# Source data
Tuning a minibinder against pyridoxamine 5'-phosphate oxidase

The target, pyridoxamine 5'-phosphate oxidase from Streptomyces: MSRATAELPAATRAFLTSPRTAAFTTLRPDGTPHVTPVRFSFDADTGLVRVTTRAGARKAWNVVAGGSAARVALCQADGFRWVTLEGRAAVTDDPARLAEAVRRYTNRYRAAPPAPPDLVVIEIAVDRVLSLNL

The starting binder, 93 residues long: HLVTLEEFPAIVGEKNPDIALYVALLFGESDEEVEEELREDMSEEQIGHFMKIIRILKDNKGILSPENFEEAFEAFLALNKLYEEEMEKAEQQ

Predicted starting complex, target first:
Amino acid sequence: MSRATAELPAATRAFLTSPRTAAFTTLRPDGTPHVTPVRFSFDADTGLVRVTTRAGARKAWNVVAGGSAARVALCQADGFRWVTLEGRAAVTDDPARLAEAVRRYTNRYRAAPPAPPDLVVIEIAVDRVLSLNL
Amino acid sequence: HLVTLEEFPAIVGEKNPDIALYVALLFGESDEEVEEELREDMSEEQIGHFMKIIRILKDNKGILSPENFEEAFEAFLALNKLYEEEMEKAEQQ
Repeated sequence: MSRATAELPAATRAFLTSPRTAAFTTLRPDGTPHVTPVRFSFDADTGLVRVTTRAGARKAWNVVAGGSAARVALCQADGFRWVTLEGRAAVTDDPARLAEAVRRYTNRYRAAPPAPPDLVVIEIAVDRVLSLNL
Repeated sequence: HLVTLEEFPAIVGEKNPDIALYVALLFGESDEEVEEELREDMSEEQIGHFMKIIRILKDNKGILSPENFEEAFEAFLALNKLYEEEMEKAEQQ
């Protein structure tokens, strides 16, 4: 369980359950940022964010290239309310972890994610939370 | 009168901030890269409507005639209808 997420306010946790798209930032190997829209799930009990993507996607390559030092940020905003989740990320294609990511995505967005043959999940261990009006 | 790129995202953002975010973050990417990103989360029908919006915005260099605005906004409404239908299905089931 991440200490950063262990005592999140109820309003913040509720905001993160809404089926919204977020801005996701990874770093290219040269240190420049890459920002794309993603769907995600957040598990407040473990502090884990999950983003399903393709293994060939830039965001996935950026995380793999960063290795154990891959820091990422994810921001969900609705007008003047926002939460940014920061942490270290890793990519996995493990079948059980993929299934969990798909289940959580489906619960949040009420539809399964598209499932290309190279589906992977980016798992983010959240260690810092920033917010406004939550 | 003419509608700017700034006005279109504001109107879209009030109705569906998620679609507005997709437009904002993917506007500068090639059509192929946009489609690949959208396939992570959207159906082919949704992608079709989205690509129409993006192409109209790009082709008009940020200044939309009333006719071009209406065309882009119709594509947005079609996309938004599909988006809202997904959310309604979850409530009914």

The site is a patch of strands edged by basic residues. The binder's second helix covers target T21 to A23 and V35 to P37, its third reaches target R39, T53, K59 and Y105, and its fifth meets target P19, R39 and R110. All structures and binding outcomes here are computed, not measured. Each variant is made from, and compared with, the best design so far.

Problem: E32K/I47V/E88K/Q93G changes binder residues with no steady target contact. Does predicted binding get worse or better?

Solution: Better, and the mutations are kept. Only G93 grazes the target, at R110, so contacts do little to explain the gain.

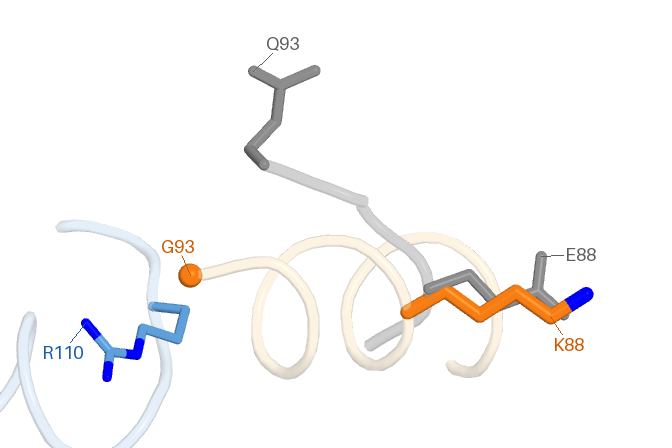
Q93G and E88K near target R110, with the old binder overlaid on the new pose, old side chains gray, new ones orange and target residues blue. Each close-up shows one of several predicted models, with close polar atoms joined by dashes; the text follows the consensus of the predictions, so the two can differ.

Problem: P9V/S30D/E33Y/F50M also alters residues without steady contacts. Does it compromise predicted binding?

# Task to complete
Repeat, exactly, every line from the one containing "Q93G and E88K" through the final line of the listing above, adding nothing.

# Your solution
Q93G and E88K near target R110, with the old binder overlaid on the new pose, old side chains gray, new ones orange and target residues blue. Each close-up shows one of several predicted models, with close polar atoms joined by dashes; the text follows the consensus of the predictions, so the two can differ.

Problem: P9V/S30D/E33Y/F50M also alters residues without steady contacts. Does it compromise predicted binding?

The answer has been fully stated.